Risk-based Capital Regulations

The capital base is not limited to equity plus retained earnings. It includes any debt subordinated to other commitments by the bank. Equity represents at least 50% of the total capital base for credit risk. Equity is also the "tier 1" of capital or the "core capital."

The Cooke ratio stipulates that the capital base should be at least 8% of weighted assets. The weights depend upon the credit quality of the borrowers and the transaction, as described below. For market risk, the rules are more complex because the regulations aim at capturing the economics of market risk, taking advantage of the widely available information on market parameters and prices. The basic idea was the same, defining the minimum amount of the capital charge, as a function of risks assessed either through rules defining capital charge by transaction or VaR-based risk models for market risk. After bank VaR-based models were authorized in 1996-97, they became widespread in the banking industry from the late 1990s.

Capital Requirements

Traditionally, capital represents a very small fraction of total assets of banks, especially when comparing the minimum requirements to similar ratios of non-financial institutions. A capital percentage of 8% of assets, the now famous "Cooke" ratio of capital to risk-weighted assets, is equivalent to a leverage ratio (debt/equity ratio) of 92/8 — 11.5. The high leverage of banking institutions results from a number of factors. Smooth operations of banks require easy and immediate access to financial markets, as long as the perceived risk by potential lenders remains acceptable.

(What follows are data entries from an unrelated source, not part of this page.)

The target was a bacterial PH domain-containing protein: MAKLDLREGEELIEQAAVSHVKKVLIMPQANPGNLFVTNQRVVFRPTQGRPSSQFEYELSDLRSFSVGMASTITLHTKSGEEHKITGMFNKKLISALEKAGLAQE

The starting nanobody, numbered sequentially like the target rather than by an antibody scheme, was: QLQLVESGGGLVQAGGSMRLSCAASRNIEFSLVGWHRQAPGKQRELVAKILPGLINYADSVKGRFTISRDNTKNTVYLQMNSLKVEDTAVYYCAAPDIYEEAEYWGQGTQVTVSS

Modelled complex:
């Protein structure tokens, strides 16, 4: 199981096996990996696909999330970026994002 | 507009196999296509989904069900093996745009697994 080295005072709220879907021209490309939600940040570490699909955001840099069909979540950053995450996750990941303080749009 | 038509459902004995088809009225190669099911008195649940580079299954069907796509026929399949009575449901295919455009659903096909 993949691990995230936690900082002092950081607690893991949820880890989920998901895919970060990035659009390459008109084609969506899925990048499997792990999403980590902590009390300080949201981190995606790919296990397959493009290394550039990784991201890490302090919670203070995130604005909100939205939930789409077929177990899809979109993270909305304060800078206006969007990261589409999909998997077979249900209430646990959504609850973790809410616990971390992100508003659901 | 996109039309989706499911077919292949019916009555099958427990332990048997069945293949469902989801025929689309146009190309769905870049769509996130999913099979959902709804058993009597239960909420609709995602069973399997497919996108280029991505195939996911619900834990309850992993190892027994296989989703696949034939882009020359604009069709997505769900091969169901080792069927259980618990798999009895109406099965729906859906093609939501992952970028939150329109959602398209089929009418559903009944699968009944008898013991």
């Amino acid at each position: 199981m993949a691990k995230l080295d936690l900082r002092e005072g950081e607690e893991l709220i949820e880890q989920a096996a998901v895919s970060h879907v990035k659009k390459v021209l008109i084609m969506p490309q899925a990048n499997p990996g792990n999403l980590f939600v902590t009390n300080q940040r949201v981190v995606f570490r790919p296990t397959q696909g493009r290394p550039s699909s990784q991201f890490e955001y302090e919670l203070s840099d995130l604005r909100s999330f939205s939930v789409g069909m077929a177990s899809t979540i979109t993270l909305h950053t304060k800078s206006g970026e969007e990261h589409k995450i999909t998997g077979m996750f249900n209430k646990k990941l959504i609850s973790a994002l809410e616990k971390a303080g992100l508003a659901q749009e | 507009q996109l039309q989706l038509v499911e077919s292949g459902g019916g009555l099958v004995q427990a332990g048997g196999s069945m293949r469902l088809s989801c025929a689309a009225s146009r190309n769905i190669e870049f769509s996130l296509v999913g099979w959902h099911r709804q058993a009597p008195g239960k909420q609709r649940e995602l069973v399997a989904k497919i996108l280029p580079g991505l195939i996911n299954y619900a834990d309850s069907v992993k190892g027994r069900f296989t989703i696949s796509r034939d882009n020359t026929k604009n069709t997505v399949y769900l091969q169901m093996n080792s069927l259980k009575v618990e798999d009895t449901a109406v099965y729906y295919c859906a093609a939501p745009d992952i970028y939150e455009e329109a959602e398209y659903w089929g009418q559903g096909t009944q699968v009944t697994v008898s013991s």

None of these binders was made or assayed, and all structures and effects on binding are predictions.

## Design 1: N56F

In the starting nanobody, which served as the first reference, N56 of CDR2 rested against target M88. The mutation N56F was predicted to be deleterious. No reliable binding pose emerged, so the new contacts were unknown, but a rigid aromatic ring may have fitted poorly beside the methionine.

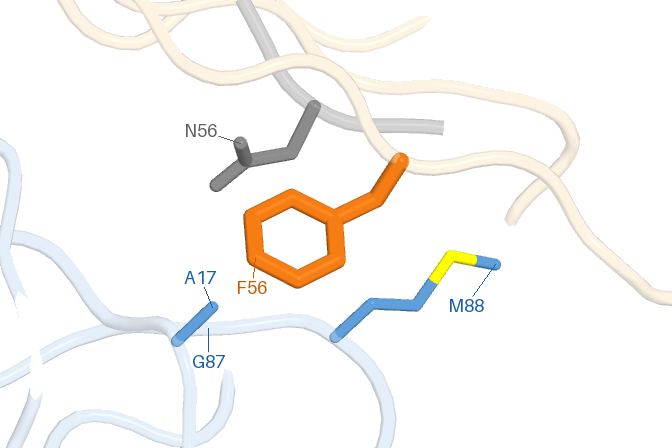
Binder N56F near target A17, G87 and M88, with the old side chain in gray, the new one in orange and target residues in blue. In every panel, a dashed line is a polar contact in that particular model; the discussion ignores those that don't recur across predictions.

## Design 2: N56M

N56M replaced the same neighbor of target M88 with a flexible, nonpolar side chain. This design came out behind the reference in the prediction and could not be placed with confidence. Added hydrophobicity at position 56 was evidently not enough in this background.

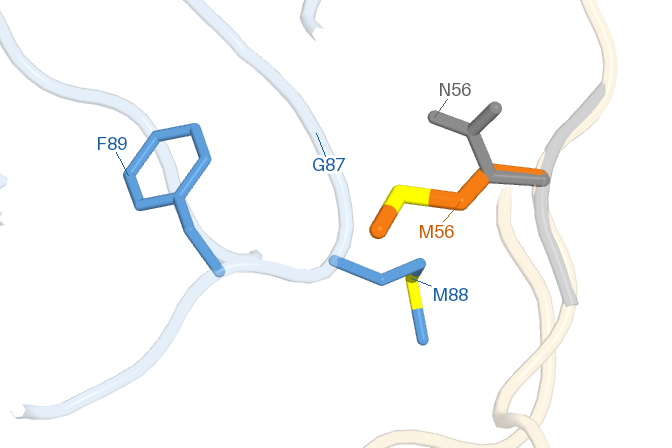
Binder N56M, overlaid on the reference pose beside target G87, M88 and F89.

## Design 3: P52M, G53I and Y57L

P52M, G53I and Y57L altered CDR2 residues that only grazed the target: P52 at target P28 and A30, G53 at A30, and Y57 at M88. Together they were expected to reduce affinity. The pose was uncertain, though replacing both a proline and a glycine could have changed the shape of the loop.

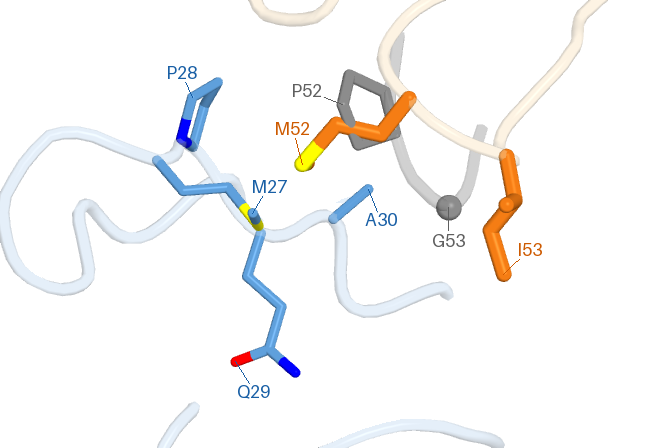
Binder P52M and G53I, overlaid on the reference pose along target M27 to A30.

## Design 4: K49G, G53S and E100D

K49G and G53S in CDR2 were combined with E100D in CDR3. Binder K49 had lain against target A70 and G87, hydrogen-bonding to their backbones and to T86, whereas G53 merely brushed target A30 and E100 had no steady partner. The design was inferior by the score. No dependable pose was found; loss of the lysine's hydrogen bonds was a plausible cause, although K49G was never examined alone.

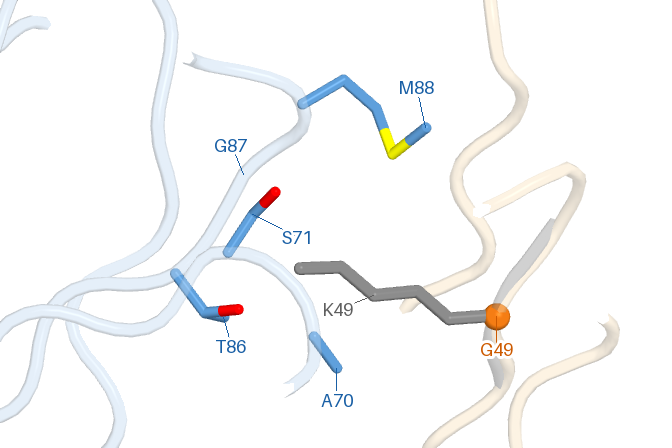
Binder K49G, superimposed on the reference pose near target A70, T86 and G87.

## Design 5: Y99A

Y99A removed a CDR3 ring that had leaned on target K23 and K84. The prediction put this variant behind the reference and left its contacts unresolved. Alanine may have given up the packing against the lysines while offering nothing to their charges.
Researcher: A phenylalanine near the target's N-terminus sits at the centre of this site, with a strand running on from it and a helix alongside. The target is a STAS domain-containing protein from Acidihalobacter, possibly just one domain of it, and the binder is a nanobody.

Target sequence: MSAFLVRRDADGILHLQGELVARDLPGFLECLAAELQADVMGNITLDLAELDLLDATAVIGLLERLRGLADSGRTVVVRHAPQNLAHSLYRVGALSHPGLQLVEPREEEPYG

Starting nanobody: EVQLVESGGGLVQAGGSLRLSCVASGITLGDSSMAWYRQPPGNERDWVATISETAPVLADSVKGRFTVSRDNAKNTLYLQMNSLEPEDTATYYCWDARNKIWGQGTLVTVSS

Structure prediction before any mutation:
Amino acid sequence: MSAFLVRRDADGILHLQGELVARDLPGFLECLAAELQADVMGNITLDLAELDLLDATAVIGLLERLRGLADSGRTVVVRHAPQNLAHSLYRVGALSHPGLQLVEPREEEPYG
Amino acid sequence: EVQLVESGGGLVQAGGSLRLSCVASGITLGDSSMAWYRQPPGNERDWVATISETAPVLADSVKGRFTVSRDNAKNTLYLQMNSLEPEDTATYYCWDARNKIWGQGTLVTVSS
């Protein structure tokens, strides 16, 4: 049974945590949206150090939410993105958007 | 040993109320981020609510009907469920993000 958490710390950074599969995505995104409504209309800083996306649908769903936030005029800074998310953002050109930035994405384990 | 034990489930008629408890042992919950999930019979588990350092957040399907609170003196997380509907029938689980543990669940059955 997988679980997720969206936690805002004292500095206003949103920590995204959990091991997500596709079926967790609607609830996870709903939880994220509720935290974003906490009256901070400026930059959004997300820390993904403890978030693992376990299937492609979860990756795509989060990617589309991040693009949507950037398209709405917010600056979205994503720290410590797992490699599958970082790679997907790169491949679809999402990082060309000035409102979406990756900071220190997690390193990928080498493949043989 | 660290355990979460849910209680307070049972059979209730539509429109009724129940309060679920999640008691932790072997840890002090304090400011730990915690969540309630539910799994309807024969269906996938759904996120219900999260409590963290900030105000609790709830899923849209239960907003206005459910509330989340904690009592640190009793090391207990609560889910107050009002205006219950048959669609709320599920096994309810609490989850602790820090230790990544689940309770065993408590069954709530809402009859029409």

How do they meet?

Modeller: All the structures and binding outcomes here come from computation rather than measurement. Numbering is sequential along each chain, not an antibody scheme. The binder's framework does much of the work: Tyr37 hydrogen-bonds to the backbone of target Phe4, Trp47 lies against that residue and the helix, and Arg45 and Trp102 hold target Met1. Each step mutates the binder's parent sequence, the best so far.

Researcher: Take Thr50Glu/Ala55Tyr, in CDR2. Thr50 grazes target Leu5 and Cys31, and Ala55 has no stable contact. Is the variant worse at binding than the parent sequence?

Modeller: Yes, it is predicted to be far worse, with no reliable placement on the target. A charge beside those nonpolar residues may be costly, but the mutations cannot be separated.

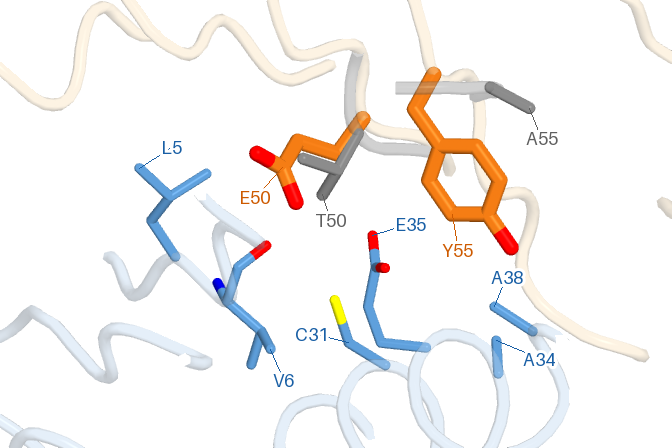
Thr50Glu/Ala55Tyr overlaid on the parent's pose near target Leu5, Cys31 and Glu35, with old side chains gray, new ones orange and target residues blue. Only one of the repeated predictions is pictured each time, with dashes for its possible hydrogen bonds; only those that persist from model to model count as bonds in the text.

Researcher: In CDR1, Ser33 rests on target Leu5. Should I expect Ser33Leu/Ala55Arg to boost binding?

The 8% ratio of capital to weighted assets seems too high if compared to average observed default rates in good conditions, and perhaps too low with portfolios of high-risk borrowers under stressed conditions. But the 8% ratio makes sense when considering diversification effects. Regulators' 8% ratio shows that they estimated that a bank could not lose more than 8% of their total risk-weighted portfolio of loans for credit risk, given diversification.